Listening: A background pattern of WiFi-triggered sound, what the neighborhood generates, is best heard at night US EST. During commuting hours– 0600 – 1000 EST and 1600 – 1800 EST, the new transient WiFi addresses will trigger a recognizable change of activity of the overall sound, breaking up the background pattern. A nearby, busy roadway provides regular new triggers from the WiFi of the cell phones of passing motorists. In the range of this system, a commuter train passes periodically, providing suddenly dozens of new triggers to create a notable storm of activity from the dozens of cell phones onboard.
(10/23/23) The future will be the sound of one Pi clapping. It’s also going to be a balance of modular and Ableton. It doesn’t have to be, but this stuff work in so many different ways at once that it’s difficult to resist the temptation not to go whole hog. Upgrade also afoot with a new GUI, a forthcoming graphic envelope editor, LFO & fancy pitch dewhickey.
(07/19/23) Ableton integration. The network now triggers stuff on the mixer and VCV Rack triggers stuff in Ableton and the modular rig. Modulation scripts change remotely clips of Ableton tracks. The network can change the tempo and just about anything else, given enough time and interest.
(06/01/23) Some new modular modules and considered patching. With each iteration new insights gained.
(05/01/23) New sampler presets, new GUI colors. New efficiency for more room in display for more stuff. What? For the radio– better mastering software, a new workstation & mixer.
(04/19/23) Software revised for efficiency and improved MIDI integration. Digital mixer added. Reorganized the modular system with new modules.
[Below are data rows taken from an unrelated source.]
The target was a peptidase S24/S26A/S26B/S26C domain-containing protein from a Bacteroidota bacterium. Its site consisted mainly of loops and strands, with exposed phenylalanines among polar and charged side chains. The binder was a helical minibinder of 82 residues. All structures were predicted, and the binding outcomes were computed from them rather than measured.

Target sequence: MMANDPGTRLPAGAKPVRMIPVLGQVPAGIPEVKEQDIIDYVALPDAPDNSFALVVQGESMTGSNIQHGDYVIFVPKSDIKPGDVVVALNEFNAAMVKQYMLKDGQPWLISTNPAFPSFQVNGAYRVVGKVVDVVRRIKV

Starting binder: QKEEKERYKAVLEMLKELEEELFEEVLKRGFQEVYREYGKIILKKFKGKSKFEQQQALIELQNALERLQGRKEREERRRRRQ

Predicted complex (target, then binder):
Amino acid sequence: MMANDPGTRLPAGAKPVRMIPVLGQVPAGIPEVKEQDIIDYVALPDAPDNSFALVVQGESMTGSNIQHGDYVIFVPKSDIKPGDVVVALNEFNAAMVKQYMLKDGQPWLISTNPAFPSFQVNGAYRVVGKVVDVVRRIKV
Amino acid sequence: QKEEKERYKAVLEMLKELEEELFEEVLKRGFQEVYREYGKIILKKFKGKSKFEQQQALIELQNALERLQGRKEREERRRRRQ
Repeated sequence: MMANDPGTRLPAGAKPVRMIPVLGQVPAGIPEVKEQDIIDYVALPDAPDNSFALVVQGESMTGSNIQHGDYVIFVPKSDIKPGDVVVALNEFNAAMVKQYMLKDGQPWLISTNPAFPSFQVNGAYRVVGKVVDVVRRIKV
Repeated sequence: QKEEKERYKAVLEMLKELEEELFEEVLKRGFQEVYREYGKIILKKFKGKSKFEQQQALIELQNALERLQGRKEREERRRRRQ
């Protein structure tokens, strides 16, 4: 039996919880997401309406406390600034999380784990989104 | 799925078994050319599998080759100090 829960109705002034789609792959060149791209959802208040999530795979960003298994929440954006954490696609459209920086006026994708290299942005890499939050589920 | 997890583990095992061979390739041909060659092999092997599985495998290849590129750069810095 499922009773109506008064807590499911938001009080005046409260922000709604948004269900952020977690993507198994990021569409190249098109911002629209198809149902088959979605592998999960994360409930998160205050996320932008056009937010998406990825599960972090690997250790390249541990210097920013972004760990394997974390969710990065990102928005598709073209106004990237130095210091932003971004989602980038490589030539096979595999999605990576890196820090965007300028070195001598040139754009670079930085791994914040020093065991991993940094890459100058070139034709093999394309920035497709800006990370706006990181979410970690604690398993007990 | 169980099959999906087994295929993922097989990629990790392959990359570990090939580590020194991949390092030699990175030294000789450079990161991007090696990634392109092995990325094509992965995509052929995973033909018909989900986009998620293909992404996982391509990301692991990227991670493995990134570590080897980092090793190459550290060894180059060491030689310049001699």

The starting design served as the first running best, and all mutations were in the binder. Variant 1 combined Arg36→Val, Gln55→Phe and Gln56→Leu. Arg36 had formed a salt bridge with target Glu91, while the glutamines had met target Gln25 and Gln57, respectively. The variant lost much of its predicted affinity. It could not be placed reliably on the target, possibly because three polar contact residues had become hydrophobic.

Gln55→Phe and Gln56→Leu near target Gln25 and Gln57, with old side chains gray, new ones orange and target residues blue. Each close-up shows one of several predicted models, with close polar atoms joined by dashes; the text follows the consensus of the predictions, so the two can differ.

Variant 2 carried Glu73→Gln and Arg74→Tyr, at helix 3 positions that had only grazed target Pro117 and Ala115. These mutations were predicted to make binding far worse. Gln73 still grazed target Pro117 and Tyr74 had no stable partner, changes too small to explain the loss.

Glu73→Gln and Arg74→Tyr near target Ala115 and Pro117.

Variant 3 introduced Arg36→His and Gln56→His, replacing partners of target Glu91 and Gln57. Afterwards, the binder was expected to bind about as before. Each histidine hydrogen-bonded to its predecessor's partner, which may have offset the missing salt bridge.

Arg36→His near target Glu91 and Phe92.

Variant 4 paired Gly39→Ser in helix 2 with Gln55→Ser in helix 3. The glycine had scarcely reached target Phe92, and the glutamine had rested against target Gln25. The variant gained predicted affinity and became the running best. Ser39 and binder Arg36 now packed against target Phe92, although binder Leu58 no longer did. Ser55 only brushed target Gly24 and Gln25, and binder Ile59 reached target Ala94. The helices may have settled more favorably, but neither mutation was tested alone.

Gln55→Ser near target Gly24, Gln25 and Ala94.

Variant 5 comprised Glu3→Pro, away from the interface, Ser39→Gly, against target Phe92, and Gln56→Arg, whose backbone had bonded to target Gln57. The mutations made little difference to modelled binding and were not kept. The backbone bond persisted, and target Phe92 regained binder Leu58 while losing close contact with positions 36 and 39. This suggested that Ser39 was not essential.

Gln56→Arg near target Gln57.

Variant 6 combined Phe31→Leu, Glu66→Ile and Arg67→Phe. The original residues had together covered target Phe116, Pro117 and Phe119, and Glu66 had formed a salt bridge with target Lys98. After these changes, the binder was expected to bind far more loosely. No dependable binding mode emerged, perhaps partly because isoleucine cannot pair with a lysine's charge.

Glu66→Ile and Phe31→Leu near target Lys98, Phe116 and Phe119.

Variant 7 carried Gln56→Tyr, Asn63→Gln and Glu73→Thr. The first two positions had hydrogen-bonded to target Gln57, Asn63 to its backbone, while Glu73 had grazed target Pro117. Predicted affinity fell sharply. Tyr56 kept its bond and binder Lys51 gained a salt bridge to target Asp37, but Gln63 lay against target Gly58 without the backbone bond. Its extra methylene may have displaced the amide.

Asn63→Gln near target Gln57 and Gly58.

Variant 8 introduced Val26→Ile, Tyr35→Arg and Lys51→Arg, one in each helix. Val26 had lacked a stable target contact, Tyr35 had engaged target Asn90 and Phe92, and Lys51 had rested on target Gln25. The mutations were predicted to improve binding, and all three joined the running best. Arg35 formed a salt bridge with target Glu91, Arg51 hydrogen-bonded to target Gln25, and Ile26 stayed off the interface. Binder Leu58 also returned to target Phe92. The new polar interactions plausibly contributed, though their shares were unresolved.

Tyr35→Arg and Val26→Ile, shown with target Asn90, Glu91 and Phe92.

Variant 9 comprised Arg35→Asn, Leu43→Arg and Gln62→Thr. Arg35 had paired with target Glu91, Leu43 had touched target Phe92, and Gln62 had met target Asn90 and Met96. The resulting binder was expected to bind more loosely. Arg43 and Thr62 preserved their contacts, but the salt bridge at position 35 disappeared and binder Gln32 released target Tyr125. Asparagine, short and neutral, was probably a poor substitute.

The software triggers modules via MIDI now, setting 1V tones and turning stuff on and off.
(03/25/23) Hardware update pending with major software revision.
(03/06/23) Testing a new/old 8-channel interface, which might allow more options in mixing outboard audio gear.
(02/24/23) A portable live rig is in the works (one RPi does it all), triggering outboard synths, including a portable, modular processing rack.
Revisiting development of live video coupled with this sound, last investigated in 2020:
The following video is made only from synth sounds that were sequenced, played and recorded live, as the video was made. A busy roadway behind the camera provided the network triggers. This video was a test of cross-fading the video and sound from one scene to another, edited in the field on a free application.
This video was made from a rural cemetery, thus a quiet scene with few WiFi triggers in range as a baseline. As a car comes down the road, a new voice was created and played by the software, usually before the car enters the scene.